Six tips to help you – or your students – find motivation and energy
1 Introduce structure
During lockdown, many familiar structures such as commuting and face-to-face teaching fell by the wayside.
While initially invigorating (bye-bye boring train trips, hello to teaching on Zoom in our pyjamas!), this loss of routine may have had an impact over time.
If you feel you’re languishing, try to give your days more structure. Establish regular sleeping and eating patterns (nutritious meals, please). Make time to exercise too – regular trips to the gym or swimming pool can be helpful.
Once you’ve made these changes, give them two or three weeks to bed in before you decide if they’re working.
For tips on finding a healthy work/life balance click here.
2 Tap into what you enjoy
“One of my favourite questions to ask clients is ‘What did you enjoy doing as a child?’,” says Desiree.

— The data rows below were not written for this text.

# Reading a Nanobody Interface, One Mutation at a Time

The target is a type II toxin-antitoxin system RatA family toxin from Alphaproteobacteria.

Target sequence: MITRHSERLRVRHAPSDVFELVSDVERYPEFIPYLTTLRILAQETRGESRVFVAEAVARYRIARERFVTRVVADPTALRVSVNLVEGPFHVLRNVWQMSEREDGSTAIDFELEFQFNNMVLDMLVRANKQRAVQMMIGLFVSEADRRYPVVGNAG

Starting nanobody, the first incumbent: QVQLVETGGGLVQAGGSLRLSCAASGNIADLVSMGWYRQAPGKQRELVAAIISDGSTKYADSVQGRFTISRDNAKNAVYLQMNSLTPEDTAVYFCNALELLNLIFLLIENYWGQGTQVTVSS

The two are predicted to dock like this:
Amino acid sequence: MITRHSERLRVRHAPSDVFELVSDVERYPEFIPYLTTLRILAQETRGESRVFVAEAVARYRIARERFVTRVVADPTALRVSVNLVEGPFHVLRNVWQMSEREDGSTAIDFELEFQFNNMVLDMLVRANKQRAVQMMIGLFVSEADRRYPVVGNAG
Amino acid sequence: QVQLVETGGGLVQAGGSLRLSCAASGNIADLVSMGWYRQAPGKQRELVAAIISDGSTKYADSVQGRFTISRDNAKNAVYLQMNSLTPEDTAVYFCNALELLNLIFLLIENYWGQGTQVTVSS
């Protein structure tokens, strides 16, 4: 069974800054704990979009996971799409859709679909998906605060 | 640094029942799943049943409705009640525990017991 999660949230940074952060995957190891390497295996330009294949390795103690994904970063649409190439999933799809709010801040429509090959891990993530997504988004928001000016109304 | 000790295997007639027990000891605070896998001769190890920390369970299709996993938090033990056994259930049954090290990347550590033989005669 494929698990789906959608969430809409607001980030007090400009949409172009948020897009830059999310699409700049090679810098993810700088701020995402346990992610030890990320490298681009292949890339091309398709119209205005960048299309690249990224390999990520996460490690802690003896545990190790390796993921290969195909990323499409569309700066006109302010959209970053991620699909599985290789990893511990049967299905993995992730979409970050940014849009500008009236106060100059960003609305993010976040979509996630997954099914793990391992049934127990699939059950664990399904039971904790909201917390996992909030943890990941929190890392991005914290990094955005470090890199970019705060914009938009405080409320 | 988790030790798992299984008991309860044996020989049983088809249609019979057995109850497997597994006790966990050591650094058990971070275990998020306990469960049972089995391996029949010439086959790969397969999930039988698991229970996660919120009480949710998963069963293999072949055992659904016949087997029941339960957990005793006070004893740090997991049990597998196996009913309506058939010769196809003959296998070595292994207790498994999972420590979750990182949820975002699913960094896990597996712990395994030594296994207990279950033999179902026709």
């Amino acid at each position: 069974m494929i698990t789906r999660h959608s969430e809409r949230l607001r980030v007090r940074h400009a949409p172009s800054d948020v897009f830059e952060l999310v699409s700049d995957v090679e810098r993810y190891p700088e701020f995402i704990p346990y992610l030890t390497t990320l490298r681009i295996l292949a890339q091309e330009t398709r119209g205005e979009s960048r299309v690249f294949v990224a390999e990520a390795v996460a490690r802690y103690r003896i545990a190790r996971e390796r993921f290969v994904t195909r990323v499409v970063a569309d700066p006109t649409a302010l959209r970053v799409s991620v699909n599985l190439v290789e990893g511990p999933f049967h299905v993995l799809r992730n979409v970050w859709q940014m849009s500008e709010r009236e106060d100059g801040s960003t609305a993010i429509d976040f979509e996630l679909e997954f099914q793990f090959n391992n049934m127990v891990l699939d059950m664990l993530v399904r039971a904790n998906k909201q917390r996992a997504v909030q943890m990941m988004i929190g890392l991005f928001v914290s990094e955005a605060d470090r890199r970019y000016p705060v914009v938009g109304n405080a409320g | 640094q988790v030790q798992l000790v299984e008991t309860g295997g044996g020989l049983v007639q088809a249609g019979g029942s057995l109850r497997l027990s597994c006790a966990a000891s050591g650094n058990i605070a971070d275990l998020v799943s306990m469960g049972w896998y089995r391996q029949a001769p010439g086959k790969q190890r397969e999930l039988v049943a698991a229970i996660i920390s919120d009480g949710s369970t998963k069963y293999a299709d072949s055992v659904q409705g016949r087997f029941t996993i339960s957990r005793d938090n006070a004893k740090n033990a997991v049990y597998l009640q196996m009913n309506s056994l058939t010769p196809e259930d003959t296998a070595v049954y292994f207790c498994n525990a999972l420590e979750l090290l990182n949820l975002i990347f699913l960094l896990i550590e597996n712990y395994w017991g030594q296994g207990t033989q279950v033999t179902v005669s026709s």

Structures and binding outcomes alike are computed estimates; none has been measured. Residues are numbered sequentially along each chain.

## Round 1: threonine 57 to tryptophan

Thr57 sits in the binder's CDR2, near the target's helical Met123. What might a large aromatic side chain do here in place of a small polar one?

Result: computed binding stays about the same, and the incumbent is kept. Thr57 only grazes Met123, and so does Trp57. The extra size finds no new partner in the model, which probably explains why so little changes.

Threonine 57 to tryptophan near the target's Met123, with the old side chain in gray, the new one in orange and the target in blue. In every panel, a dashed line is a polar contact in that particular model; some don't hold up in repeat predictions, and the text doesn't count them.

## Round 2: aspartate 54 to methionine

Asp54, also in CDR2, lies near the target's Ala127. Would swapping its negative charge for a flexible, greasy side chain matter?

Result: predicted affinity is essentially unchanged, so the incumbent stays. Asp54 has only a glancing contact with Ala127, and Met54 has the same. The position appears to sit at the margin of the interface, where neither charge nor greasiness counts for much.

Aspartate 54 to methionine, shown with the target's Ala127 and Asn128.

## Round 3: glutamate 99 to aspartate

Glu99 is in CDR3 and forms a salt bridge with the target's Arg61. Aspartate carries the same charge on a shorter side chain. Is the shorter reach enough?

“I then encourage people to step back into that playful space and do what they love, be it dancing, riding a bike or singing.”
If you loved singing as a child (and if you’re a singing teacher, odds on you did), make time to sing, but without expectation. Sing favourite songs and play around with your voice. If you find yourself immersed without expending too much energy, congratulations, you’ve discovered what psychologists call “flow”. (This is a good thing. Learn more about flow here).
3 Who are you spending time with?
When we feel wobbly or vulnerable, we often gravitate towards people in our circle of contacts who are experiencing similar emotions. That way, we can talk to them about our own situation without feeling judged.
However, it’s also important to have people in our lives who challenge us (in a healthy way, of course). Look for people in your support network who will re-invigorate you and bring in good ideas to help you in your quest to find more motivation and energy.
4 Do something that is within your gift
Don’t get too caught up in what you can’t control; focus on what you can do.
For example, if restrictions mean you still can’t travel to a place you love, don’t obsess over it. Instead, make plans to visit somewhere that is open to you. Identify three different walks you can do from your front door and do one each week.
By setting goals within your control and ticking them off, you’ll gain momentum – and find more motivation and energy. Achieving these small milestones will give you the confidence to set more ambitious goals.
5 Consider the opportunities the current situation offers up
Sometimes it’s ok to hit pause. If you’ve come through a difficult period, it might be necessary to take time to recalibrate or recover.
“We live in a high drive culture where many people feel the need to move forward constantly, but sometimes it’s a relief to pause,” says Desiree.
“One of the most helpful questions is to ask: ‘what’s the invitation here?’. Is this an opportunity to gently explore other areas or to pivot altogether? Or perhaps one invitation is to stay where you are.
“There’s nothing wrong with having a pause – if it’s a controlled pause. Just ask yourself how long you want to be treading water for.”
6 Look for patterns
Keep a journal or diary so that you can follow how different activities affect your mood.
It can be empowering to develop a strong sense of self-awareness about the patterns in your life. It allows you to dial up on the things that make you feel better to help you find more energy and motivation.
Want to know more?
Learn more about WRAW and becoming a WRAW practitioner.
Read: How to build resilience in a time of Covid.
Watch: WRAW practitioner Line Hilton’s webinar on building resilience.